The Gulf Oil Spill - Where Did All the Oil Go?
The explosion on April 20, 2010 at the BP-leased Deepwater Horizon drilling rig in the Gulf of Mexico off the coast of Louisiana, resulted in oil and gas rising to the surface and the oil coming ashore in many parts of the Gulf, it also resulted in the dispersment of an immense oil plume 4,000 feet below the surface of the water. Despite spanning more than 600 feet in the water column and extending more than 10 miles from the wellhead, the dispersed oil plume was gone within weeks after the wellhead was capped – degraded and diluted to undetectable levels. Furthermore, this degradation took place without significant oxygen depletion. Ecogenomics enabled discovery of new and unclassified species of oil-eating bacteria that apparently lives in the deep Gulf where oil seeps are common.
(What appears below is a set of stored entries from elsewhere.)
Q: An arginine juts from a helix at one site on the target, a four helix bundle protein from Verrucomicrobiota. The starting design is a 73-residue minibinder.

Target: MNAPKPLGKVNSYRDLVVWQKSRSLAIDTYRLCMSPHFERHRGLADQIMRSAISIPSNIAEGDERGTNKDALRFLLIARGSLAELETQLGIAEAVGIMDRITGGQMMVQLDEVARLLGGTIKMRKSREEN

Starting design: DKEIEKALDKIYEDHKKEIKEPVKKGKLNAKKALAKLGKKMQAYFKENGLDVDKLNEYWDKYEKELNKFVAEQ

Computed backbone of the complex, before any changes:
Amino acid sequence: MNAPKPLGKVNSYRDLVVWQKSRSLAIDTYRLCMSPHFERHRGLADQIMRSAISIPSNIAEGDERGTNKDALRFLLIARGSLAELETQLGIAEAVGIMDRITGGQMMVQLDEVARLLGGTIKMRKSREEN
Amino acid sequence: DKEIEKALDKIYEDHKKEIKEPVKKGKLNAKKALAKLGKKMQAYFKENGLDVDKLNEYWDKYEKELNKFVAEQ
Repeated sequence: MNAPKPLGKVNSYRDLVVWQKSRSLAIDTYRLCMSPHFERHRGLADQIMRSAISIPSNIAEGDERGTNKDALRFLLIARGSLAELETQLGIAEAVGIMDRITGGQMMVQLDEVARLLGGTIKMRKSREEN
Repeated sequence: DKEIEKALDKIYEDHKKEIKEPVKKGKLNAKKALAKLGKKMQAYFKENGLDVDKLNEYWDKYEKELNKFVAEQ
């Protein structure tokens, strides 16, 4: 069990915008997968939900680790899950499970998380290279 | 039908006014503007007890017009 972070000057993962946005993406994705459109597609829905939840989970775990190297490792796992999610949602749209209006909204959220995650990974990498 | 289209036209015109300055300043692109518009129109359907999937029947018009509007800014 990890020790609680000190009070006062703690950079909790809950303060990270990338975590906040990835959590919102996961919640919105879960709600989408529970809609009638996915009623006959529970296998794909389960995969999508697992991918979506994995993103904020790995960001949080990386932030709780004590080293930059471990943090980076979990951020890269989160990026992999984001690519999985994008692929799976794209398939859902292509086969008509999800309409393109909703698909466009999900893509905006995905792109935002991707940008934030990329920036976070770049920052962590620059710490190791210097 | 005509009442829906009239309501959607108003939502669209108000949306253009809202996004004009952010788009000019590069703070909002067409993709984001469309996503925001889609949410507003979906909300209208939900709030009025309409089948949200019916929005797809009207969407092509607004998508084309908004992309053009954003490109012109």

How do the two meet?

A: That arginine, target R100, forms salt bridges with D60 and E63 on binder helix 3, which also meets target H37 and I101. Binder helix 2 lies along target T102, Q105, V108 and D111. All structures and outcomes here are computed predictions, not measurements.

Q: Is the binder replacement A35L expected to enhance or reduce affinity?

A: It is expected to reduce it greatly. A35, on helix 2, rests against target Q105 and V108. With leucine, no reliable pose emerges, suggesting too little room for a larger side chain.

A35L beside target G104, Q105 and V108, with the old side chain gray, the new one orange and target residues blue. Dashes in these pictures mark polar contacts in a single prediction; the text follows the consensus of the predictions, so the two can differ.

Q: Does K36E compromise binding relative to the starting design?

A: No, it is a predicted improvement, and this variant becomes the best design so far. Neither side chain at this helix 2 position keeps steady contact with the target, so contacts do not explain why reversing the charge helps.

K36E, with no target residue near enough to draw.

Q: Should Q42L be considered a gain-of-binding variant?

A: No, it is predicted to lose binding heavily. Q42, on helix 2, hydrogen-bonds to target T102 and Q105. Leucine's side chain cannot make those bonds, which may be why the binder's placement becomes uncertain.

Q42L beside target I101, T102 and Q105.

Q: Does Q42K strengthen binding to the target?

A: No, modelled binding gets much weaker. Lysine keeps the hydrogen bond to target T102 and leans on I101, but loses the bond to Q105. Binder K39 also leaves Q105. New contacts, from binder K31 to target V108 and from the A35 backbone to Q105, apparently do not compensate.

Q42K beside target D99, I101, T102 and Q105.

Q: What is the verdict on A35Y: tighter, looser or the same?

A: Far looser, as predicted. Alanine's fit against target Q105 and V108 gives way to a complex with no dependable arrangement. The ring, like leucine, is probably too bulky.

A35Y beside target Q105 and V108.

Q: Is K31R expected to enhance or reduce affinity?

This data suggests that a great potential for intrinsic bioremediation of oil plumes exists in the deep-sea and other environs in the Gulf of Mexico.
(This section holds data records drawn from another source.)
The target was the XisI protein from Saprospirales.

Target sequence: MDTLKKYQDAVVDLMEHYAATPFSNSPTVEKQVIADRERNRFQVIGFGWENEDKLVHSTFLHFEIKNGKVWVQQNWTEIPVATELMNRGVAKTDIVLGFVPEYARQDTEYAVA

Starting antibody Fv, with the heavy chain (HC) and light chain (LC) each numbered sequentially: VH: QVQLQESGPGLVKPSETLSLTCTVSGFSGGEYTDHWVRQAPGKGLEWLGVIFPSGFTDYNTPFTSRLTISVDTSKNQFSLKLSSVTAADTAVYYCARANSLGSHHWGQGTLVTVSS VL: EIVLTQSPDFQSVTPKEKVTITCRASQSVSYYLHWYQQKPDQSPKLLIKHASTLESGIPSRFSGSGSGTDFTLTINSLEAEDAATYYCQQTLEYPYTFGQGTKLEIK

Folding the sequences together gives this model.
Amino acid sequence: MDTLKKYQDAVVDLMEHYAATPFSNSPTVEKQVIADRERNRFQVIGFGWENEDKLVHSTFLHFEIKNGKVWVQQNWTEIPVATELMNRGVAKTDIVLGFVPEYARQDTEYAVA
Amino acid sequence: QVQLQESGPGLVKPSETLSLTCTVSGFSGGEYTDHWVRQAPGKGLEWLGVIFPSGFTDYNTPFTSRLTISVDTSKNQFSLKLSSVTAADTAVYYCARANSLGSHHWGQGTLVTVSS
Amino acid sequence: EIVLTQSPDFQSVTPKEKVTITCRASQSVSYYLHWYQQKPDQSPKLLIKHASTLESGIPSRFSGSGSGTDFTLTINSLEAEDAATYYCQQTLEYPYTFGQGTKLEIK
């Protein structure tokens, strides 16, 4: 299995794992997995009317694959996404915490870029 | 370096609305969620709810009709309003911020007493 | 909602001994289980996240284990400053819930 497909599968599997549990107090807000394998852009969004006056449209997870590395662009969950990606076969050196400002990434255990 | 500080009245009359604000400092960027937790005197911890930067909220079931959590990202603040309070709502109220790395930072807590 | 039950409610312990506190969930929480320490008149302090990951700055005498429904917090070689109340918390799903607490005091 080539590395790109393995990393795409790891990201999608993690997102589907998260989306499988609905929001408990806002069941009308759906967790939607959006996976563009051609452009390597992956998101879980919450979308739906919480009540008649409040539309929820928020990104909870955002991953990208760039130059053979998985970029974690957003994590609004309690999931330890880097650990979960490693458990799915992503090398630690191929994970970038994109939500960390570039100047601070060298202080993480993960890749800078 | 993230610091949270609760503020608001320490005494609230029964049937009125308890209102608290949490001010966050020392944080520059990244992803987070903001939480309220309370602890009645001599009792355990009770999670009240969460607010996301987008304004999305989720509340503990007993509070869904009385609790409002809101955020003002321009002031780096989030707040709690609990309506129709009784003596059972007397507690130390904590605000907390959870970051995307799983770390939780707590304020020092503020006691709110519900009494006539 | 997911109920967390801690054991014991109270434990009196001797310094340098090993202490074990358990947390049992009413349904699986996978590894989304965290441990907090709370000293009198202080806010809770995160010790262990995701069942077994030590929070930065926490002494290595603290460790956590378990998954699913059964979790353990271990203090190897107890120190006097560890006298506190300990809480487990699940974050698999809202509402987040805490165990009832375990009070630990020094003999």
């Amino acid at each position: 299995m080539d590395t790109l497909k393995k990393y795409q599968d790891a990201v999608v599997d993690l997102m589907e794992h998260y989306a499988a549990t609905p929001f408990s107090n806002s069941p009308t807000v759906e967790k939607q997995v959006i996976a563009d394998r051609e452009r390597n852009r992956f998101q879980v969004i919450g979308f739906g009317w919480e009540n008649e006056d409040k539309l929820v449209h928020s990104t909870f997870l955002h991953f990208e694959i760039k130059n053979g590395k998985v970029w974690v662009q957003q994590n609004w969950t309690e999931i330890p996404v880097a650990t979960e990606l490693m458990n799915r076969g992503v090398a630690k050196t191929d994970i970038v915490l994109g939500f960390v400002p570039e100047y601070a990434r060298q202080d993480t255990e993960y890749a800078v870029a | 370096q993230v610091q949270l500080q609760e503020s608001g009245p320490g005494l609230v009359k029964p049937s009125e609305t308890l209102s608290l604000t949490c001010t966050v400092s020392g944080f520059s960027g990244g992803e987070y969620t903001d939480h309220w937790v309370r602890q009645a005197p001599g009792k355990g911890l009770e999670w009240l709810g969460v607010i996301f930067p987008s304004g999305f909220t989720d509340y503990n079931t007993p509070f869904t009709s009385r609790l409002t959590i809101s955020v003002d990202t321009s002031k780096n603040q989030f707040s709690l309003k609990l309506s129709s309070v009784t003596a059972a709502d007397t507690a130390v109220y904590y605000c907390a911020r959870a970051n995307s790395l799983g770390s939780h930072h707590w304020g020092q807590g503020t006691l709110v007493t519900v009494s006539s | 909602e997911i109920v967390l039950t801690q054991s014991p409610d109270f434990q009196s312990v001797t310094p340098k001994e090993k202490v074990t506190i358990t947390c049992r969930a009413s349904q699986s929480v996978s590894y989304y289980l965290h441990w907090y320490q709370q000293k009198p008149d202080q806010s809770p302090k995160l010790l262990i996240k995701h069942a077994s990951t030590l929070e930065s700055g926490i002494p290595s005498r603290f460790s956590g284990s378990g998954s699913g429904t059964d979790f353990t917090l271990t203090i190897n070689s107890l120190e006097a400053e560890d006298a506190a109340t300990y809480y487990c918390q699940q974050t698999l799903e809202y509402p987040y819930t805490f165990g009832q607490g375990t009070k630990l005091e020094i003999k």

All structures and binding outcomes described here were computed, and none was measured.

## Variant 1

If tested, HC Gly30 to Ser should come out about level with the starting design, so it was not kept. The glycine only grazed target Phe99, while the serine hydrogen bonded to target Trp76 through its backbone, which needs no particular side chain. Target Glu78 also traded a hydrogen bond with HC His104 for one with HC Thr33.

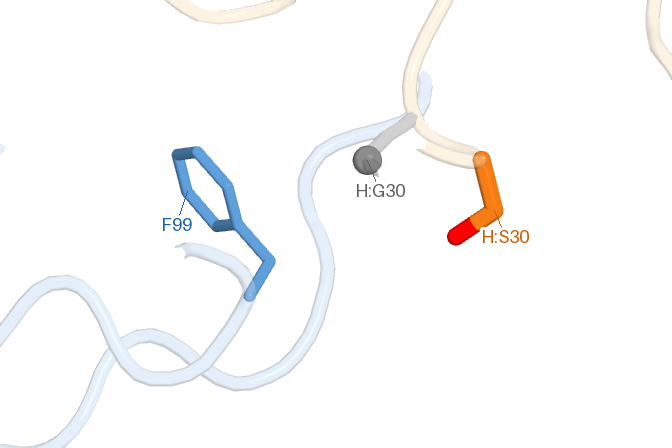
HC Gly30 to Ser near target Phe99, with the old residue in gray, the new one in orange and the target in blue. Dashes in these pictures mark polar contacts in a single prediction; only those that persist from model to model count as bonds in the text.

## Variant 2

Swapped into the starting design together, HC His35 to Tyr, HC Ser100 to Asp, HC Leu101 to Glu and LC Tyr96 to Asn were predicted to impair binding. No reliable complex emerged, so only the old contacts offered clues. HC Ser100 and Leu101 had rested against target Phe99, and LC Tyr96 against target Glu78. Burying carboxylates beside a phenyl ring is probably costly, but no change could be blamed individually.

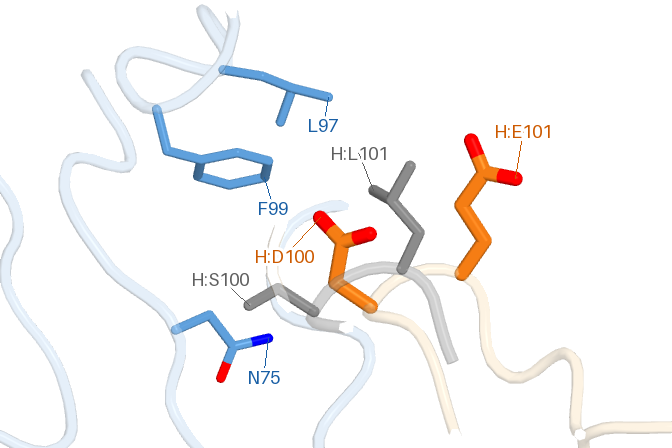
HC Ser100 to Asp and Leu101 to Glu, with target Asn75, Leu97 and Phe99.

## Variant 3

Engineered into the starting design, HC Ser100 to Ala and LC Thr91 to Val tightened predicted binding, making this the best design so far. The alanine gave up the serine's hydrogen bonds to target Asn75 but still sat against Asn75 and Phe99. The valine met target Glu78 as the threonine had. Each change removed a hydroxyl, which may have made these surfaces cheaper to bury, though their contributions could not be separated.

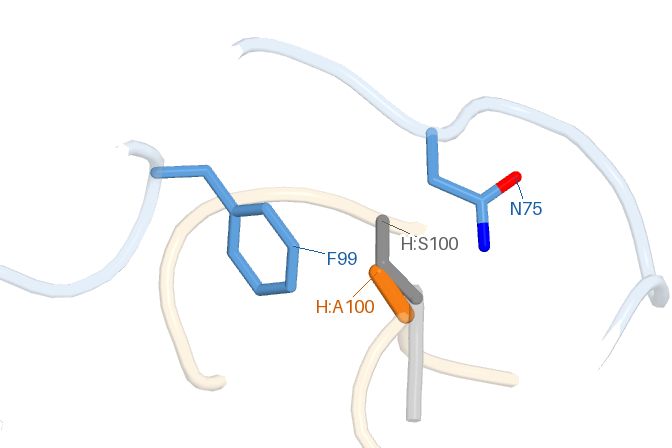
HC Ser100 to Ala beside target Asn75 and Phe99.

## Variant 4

Brief Bio: Terry Hazen is a microbial ecologist with Lawrence Berkeley National Laboratory where he heads both the Ecology Department and the Center for Environmental Biotechnology. When a deepwater oil plume was formed in the aftermath of the explosion of the Deepwater Horizon drilling rig in the Gulf of Mexico this past summer, Terry Hazen led a team that was able to directly study the microbial activity within the oil plume. His report that the oil had been degraded to virtually undetectable levels within a few weeks after the damaged wellhead was finally sealed made headlines across the country.